What is it with these Williams boys? First Juan Williams gets fired by NPR for saying on the Bill O’Reilly show that “….when I get on the plane, I got to tell you, if I see people who are in Muslim garb, and I think, you know, they are identifying themselves first and foremost as Muslims, I get worried. I get nervous.”
Then Hank Williams, Jr. gets fired by ESPN for suggesting that Democratic President Barack Obama (whom he referred to as the “enemy”) playing golf with Republican House Speaker John Boehner was tantamount to Hitler playing golf with Israeli Prime Minister Benjamin Netanyahu (Get it? A Jew). Clearly, Hank wasn’t accusing Obama of practicing eugenics or mass extermination, but rather was pointing out the odd juxtaposition of two opposites playing golf together.
Not only should neither Williams have been fired, but Juan should have been applauded for admitting to something (simple-minded, depressing, and painfully naïve as it may have been) which many, if not most, Americans wouldn’t have the courage to admit, and Hank should’ve been given credit for actually knowing who Netanyahu was.
Personally, I was way more offended by Williams being hired in the first place than by his Hitler analogy. When he opened the show, in 1991, my first thought was: Why did Monday Night Football need a vulgar, costumed hillbilly singing, “Are you ready for some football??” when they already had Dixie locked up? Everyone knows that football is wildly popular in the American South. Did they honestly think the NASCAR and Grand Ol’ Opry crowd wouldn’t tune in to a football game unless a country-western singer was shilling for it?
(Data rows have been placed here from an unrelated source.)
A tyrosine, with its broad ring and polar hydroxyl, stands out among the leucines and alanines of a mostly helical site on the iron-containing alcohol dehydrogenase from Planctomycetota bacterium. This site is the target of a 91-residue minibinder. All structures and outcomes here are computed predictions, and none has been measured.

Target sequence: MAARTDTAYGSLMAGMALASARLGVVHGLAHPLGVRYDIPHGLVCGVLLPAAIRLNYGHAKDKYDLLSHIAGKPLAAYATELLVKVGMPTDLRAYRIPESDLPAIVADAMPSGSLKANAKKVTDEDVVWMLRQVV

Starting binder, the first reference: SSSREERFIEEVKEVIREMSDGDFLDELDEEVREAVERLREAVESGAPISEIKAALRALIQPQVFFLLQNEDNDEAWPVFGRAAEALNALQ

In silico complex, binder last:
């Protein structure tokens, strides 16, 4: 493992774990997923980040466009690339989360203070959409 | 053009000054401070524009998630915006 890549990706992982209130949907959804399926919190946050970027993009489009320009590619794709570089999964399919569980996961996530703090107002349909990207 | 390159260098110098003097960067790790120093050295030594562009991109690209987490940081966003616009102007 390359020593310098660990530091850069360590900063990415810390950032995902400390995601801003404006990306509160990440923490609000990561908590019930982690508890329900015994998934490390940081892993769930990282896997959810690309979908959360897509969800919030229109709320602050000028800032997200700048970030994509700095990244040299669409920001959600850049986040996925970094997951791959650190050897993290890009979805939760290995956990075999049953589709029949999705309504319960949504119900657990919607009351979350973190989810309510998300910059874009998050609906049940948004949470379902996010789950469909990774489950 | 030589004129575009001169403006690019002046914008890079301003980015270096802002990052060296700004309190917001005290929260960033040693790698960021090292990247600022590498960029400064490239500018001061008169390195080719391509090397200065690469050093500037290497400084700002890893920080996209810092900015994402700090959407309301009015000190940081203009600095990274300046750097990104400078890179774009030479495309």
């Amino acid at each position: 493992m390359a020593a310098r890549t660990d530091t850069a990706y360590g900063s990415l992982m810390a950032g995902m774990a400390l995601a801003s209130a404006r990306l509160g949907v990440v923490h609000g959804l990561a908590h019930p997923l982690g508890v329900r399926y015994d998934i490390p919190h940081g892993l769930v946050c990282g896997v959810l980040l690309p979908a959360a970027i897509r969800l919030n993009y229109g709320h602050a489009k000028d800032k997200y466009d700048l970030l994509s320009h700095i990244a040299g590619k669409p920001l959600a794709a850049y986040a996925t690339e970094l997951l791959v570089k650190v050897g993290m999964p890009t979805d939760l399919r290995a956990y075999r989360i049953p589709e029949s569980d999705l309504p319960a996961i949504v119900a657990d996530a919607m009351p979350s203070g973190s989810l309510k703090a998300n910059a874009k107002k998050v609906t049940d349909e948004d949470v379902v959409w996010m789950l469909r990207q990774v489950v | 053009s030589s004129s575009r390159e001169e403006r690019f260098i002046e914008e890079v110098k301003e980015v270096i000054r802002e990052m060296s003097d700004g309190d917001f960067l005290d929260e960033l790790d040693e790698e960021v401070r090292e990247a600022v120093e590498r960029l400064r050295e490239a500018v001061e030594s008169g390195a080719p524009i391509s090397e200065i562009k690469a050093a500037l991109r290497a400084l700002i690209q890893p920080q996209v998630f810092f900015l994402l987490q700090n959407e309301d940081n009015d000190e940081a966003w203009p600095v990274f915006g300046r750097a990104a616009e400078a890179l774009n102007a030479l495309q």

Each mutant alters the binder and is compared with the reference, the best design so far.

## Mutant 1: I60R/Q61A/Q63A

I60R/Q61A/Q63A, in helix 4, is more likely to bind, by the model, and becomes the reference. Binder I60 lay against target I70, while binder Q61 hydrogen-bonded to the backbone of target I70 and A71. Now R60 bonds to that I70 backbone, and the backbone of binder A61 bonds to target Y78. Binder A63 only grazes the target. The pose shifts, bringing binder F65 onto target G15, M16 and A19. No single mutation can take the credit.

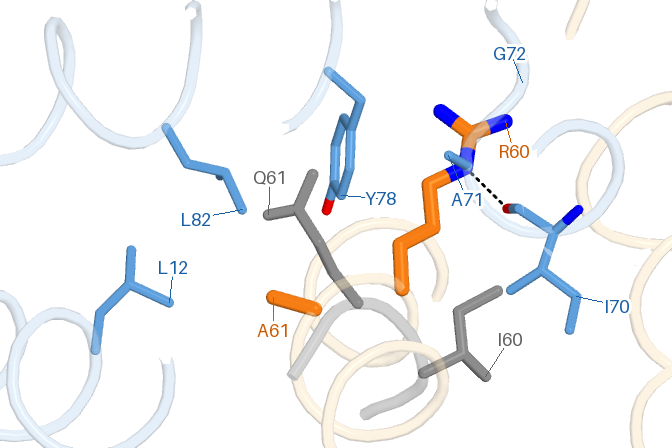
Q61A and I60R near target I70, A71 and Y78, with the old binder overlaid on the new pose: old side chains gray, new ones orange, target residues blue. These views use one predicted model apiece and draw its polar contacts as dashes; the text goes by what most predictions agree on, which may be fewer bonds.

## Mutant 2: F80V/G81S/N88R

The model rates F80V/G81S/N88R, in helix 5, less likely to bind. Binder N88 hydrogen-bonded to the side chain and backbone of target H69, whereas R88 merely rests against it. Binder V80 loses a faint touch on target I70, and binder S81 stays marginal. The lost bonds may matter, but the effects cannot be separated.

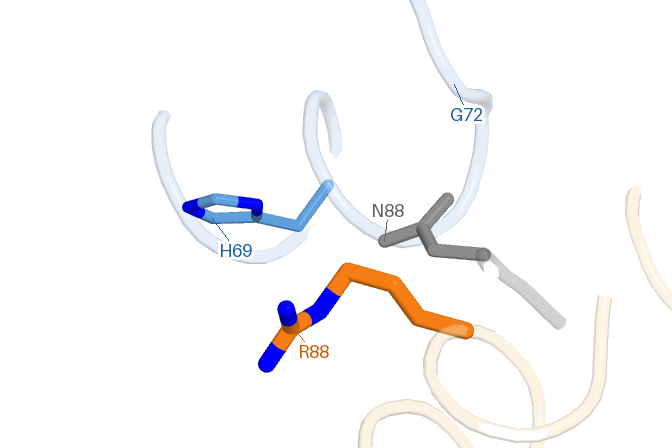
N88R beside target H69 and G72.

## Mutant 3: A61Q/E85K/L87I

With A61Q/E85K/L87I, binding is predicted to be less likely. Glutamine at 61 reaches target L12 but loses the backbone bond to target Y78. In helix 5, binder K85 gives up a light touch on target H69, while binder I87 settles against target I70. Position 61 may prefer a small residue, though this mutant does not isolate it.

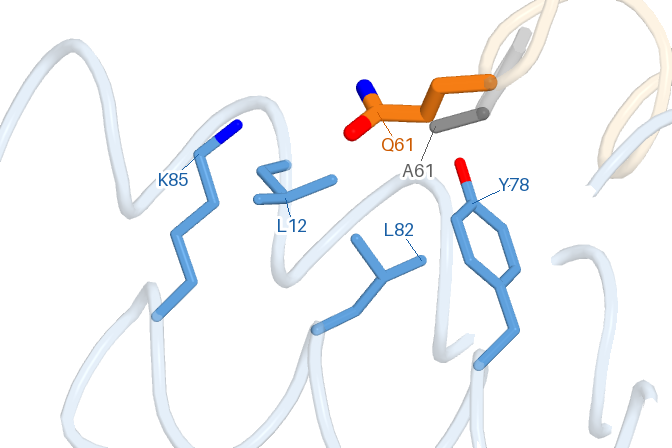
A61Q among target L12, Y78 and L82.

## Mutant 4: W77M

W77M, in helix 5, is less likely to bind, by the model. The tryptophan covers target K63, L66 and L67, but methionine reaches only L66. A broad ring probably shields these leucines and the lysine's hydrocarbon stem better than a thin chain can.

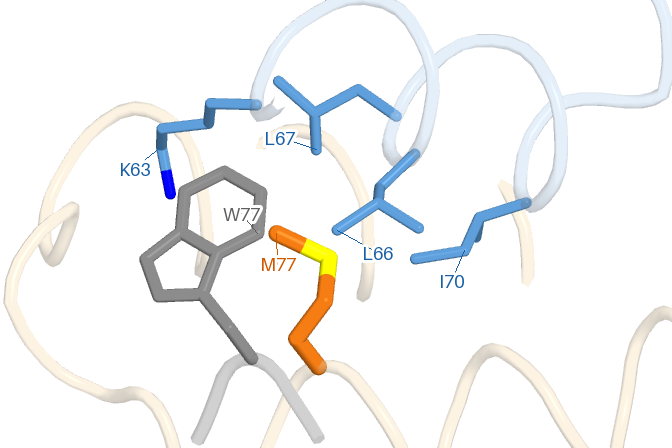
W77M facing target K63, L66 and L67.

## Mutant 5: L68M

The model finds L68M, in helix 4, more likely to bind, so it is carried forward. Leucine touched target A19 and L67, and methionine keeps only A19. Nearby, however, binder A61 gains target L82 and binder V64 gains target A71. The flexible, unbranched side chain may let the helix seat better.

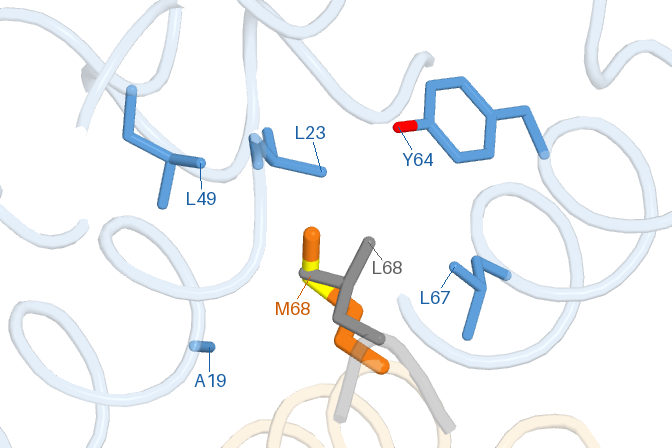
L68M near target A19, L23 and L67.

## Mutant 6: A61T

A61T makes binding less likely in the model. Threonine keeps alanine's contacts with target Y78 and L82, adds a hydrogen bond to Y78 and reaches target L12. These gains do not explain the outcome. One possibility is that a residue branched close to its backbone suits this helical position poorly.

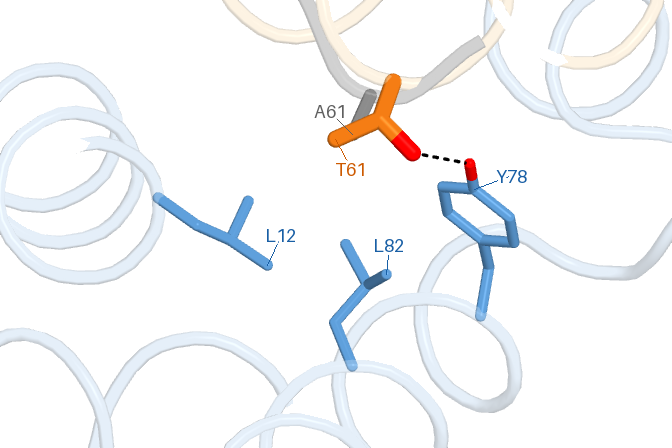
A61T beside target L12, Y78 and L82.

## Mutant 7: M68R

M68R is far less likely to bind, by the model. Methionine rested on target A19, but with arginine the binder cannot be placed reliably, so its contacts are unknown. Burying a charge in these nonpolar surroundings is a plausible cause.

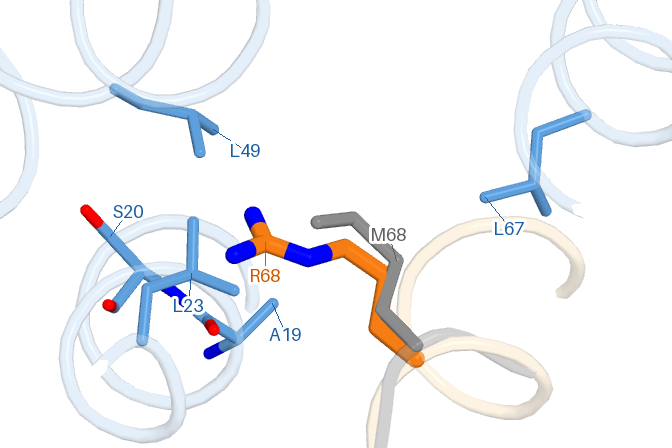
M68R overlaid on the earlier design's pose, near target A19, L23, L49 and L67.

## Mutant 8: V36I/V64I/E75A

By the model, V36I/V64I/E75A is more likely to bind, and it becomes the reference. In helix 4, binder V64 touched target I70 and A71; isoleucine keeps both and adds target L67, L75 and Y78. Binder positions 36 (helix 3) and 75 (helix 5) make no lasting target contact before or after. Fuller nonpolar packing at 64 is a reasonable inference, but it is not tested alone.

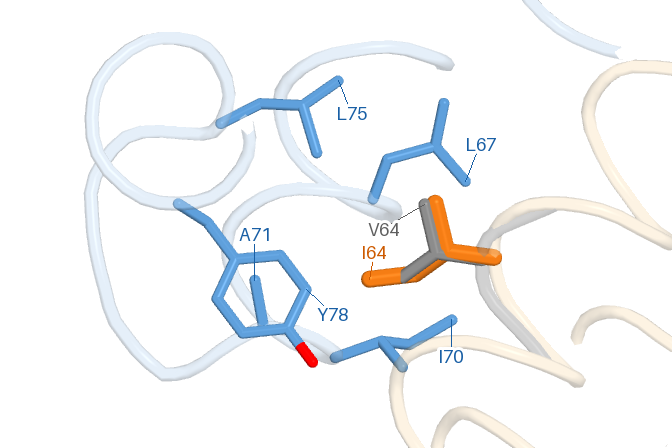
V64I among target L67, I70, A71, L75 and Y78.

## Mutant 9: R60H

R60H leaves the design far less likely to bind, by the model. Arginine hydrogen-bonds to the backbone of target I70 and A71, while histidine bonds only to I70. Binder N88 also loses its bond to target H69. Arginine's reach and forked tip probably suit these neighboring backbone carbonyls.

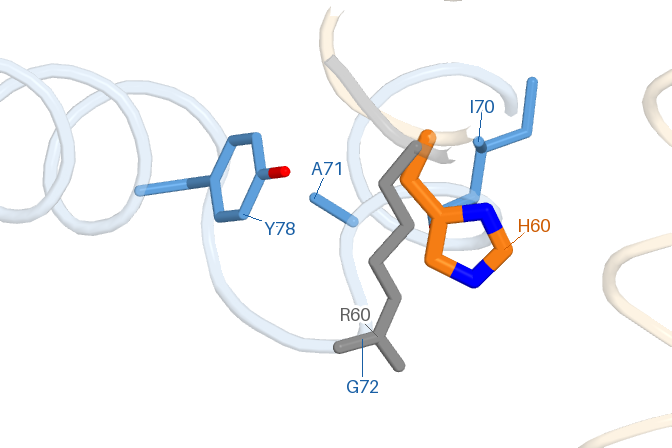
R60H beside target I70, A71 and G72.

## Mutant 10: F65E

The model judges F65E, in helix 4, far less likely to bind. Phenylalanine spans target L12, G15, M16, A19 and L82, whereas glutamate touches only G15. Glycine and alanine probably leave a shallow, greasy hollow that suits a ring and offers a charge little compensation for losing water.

If ABC (the network that originally broadcast Monday Night Football) truly wanted to expand its viewing audience, they should have applied a little creativity. They should have hired Zubin Mehta or Susan Sontag to do the opening promo. They should’ve gotten Noam Chomsky to do it. Or, if they were dead-set on a singer, they should’ve gone after a Leonard Cohen or Patti Smith or (if it was the youth market they were trying to tap into) an Eminem.
Although people are already comparing the firing of Hank Williams, Jr. to ABC’s firing of Bill Maher from his “Politically Incorrect” TV show, it’s an imperfect analogy because Maher wasn’t technically “fired.” The Sinclair Broadcasting Group didn’t drop the show from its ABC affiliates until many months later, in June of 2002, after key advertisers (e.g., Sears Roebuck, FedEx) had withdrawn their accounts in protest of what they considered Maher’s unpatriotic and controversial remarks.
But Maher’s remarks weren’t far off the mark. Responding to President George W. Bush’s portrayal of the terrorists who flattened the Twin Towers as “cowards,” Maher took the gravest possible exception. He said on the air, “We have been the cowards. Lobbing cruise missiles from 2,000 miles away. That’s cowardly. Staying in the airplane when it hits the building. Say what you want about it. Not cowardly.”
We don’t know what Hank’s public comment would’ve been in response to Maher’s observation back in 2002, but, bless his heart, we can be sure it would’ve been primitive and ugly. Still, if ESPN saw fit to use Williams in the first place, they had no good reason to stop using him. All ESPN did was raise the “gutlessness” bar to another level.